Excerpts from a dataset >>
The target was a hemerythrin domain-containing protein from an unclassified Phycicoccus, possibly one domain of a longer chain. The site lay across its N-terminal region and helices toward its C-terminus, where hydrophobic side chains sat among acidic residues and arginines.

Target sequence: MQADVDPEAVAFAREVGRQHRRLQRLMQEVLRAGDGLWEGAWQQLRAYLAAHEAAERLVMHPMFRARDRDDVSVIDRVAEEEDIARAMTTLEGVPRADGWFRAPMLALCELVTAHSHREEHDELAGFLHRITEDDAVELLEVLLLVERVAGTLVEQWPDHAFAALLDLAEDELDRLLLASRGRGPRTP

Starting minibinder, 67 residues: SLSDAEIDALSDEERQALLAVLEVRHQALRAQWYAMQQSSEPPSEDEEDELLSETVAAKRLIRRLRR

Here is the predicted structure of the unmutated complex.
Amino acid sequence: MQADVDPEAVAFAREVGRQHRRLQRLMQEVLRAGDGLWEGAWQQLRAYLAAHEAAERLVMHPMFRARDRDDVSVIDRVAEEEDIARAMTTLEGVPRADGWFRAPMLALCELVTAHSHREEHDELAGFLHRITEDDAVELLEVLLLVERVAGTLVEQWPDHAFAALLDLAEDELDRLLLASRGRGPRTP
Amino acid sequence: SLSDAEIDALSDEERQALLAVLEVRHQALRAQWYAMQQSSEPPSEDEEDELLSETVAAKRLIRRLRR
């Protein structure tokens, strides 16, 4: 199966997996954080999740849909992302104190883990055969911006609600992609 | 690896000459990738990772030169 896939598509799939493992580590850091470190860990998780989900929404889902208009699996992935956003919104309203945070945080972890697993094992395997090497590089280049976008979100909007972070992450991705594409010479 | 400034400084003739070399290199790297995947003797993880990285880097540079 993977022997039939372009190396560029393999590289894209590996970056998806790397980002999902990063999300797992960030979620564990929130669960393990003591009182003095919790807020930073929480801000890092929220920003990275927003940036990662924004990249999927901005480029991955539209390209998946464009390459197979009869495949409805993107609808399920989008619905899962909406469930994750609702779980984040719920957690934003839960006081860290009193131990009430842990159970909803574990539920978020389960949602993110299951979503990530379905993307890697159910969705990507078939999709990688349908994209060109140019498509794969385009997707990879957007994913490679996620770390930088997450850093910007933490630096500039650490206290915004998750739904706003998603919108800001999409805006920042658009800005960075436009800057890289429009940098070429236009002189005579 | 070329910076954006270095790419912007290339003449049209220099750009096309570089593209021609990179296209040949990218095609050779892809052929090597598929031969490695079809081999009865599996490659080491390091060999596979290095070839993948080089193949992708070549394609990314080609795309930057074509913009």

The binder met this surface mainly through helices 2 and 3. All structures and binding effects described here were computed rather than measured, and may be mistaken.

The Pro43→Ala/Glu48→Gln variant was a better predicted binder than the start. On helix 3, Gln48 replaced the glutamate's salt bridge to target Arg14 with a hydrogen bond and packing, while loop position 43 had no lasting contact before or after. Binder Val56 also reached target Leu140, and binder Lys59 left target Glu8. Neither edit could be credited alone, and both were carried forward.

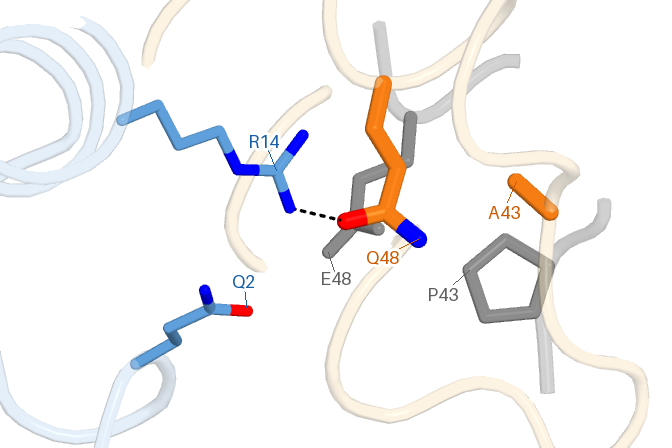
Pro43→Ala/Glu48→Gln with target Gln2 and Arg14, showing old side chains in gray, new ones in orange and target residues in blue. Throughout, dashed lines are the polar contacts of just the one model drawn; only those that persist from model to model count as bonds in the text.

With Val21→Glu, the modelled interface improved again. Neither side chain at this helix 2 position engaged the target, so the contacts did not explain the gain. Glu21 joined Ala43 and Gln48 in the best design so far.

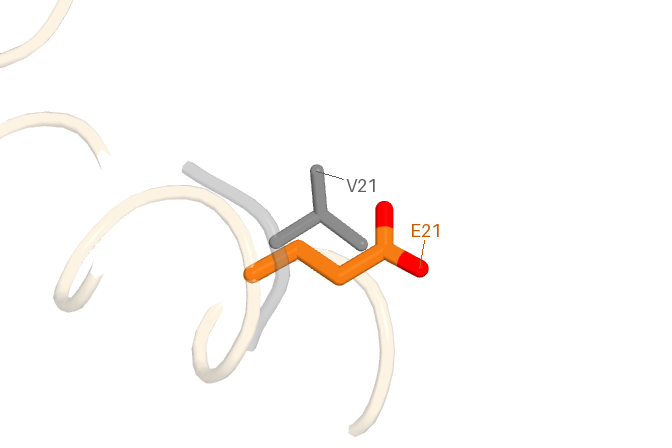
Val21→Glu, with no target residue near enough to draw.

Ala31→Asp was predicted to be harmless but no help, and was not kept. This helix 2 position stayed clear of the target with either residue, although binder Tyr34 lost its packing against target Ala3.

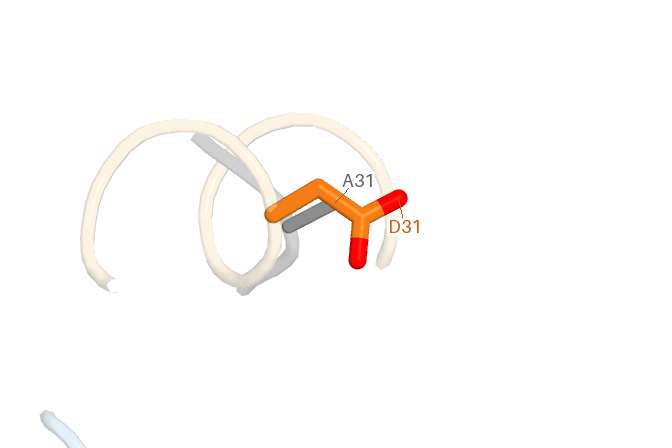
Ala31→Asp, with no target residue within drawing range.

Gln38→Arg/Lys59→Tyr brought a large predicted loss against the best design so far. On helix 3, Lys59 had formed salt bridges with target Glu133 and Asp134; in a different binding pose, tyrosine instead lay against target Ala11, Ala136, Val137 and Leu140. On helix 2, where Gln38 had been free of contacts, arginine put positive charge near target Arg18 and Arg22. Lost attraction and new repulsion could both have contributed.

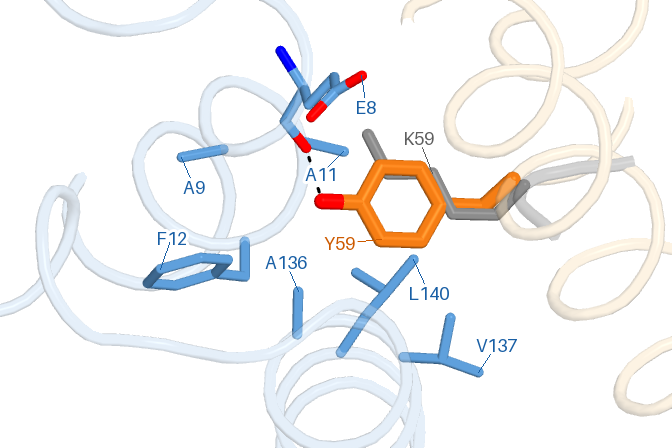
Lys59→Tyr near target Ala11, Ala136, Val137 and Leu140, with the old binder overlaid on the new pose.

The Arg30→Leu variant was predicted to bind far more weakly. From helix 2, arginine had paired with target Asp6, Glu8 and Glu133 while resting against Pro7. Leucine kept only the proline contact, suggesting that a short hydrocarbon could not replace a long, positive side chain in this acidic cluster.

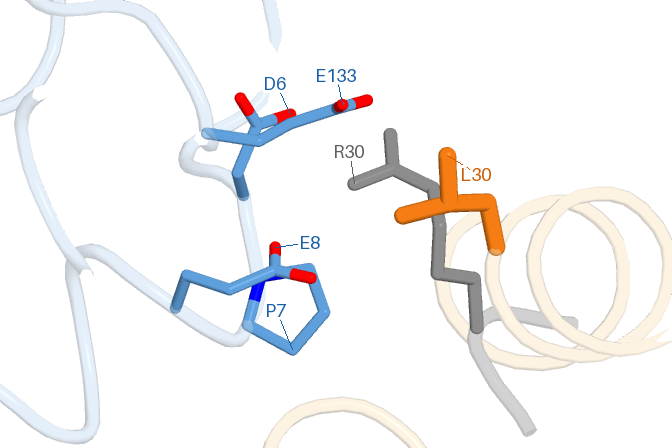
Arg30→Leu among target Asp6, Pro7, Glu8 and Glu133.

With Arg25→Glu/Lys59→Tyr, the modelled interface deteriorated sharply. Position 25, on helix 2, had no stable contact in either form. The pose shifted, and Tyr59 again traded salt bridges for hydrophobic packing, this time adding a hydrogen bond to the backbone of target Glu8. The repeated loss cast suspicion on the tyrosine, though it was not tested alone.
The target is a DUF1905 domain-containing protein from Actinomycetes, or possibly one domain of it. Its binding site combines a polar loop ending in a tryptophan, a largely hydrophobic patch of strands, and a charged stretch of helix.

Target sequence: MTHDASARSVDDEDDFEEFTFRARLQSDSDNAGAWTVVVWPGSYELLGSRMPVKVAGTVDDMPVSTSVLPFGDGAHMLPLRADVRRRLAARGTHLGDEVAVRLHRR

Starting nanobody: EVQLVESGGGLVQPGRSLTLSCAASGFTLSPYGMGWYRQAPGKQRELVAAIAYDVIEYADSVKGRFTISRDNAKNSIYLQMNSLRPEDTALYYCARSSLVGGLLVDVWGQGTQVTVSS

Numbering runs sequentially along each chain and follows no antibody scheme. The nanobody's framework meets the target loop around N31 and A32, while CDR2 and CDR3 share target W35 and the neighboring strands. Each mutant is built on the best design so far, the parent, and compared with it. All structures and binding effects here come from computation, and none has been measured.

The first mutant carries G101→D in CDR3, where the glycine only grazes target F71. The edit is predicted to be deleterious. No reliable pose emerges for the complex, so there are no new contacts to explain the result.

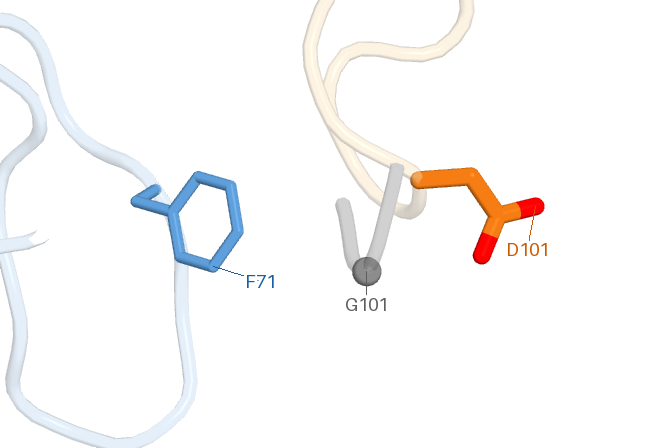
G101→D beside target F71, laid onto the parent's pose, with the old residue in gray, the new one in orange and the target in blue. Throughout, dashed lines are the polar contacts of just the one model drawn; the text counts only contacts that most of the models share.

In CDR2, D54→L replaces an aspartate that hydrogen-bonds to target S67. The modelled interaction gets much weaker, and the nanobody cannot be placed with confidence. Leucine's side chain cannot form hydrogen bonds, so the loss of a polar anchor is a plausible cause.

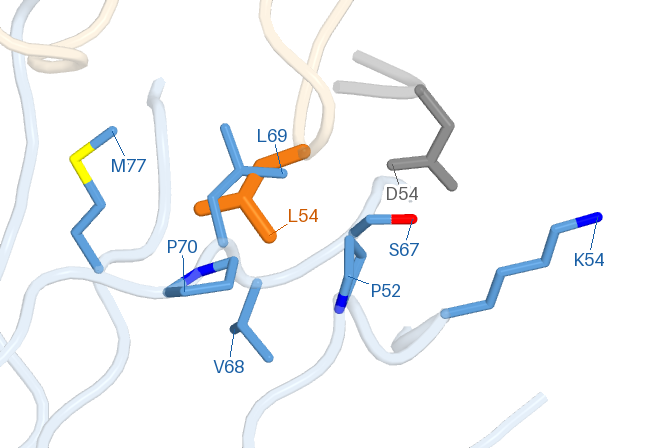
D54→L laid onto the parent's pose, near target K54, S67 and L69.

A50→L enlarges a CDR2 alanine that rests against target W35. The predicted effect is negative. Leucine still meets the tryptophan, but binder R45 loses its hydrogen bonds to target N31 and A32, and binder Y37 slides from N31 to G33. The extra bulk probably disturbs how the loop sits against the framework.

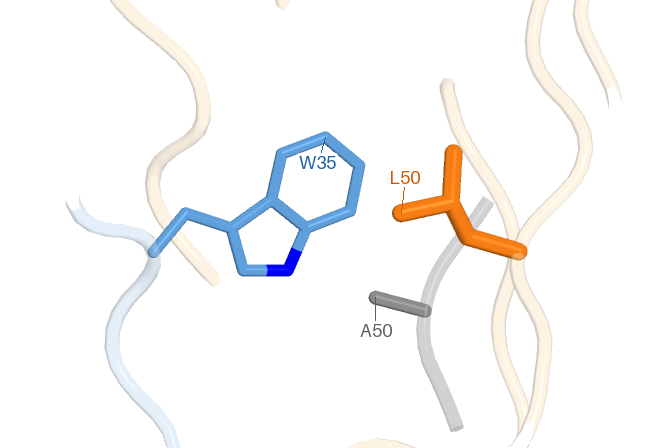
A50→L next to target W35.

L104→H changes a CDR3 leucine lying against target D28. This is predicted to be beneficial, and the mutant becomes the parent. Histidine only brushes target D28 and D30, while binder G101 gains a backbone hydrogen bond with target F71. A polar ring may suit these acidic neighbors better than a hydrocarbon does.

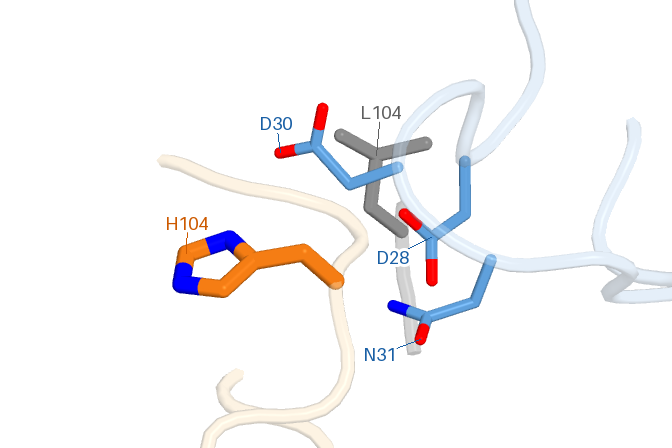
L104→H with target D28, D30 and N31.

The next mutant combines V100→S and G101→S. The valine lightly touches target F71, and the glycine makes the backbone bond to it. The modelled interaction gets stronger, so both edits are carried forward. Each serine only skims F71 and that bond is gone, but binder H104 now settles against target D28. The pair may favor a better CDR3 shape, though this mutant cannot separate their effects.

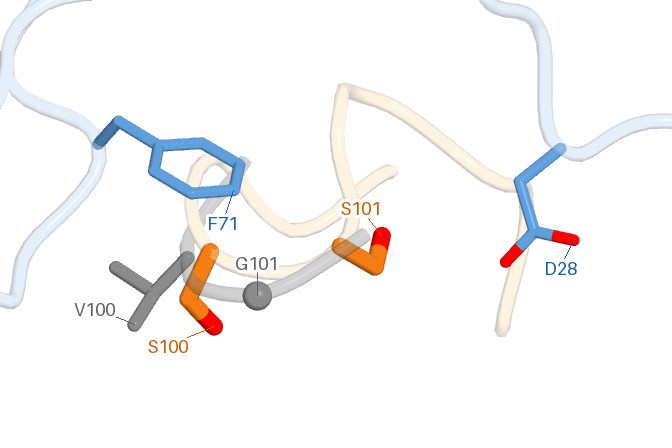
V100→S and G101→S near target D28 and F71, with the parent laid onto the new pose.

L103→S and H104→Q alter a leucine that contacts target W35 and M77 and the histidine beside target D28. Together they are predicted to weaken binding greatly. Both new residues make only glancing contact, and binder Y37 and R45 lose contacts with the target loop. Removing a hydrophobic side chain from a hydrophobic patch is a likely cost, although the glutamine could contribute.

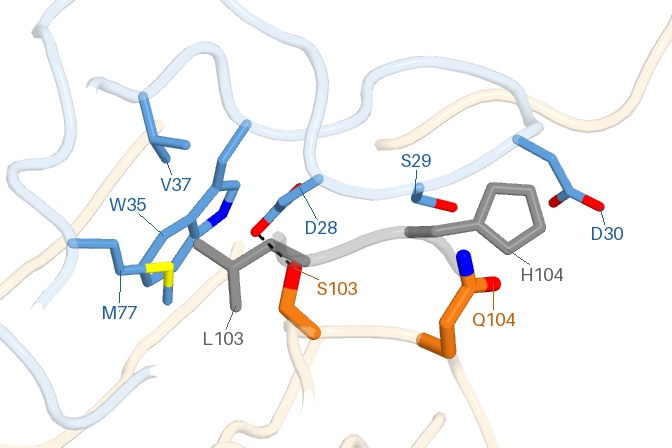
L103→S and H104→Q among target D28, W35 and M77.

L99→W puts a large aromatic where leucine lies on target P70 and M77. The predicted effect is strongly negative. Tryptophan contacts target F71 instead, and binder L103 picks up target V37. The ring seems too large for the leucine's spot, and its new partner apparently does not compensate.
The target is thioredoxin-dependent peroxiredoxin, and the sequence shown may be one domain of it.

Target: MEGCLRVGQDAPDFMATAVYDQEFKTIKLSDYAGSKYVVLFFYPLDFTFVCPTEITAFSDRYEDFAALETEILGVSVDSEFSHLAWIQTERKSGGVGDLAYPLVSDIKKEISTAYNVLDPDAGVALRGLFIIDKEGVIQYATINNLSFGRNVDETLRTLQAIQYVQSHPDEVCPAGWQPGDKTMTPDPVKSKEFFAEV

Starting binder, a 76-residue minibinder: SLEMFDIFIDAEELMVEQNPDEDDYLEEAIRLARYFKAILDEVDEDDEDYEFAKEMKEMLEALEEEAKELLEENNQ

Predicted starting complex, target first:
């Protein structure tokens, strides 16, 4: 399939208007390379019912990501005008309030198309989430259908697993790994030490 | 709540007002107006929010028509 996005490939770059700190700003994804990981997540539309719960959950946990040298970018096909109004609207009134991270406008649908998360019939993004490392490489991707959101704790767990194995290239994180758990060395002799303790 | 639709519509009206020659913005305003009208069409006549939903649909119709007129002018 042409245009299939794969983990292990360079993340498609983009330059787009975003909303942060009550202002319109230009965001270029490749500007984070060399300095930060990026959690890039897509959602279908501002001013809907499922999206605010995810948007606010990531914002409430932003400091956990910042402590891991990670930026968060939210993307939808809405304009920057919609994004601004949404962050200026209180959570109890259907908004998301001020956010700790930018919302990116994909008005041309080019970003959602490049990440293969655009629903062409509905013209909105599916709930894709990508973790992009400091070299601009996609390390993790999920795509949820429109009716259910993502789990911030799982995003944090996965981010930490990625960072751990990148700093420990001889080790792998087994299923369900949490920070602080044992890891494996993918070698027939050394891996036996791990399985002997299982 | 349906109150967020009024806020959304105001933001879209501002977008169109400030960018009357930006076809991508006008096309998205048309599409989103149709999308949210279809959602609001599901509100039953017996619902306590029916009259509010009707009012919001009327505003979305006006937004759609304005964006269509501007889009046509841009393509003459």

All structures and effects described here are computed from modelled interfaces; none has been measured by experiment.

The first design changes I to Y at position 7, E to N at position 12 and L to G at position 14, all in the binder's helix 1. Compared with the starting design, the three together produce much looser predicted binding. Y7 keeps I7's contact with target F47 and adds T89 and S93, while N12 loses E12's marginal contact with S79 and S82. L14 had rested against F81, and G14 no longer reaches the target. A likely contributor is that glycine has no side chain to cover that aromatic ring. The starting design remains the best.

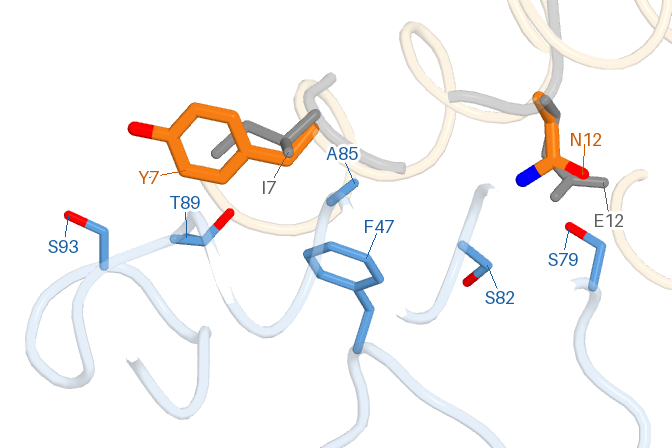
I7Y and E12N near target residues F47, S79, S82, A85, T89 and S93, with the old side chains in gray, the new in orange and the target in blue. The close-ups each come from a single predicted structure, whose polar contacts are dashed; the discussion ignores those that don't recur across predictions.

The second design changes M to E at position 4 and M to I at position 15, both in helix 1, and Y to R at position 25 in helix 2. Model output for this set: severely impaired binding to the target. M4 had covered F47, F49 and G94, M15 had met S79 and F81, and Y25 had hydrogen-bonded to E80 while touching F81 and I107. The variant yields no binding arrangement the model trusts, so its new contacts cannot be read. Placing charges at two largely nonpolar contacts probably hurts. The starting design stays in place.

What you need to do >> Where a line in the records above contains the string "hydrocarbon", copy that line.

Answer section >>
The Arg30→Leu variant was predicted to bind far more weakly. From helix 2, arginine had paired with target Asp6, Glu8 and Glu133 while resting against Pro7. Leucine kept only the proline contact, suggesting that a short hydrocarbon could not replace a long, positive side chain in this acidic cluster.
L104→H changes a CDR3 leucine lying against target D28. This is predicted to be beneficial, and the mutant becomes the parent. Histidine only brushes target D28 and D30, while binder G101 gains a backbone hydrogen bond with target F71. A polar ring may suit these acidic neighbors better than a hydrocarbon does.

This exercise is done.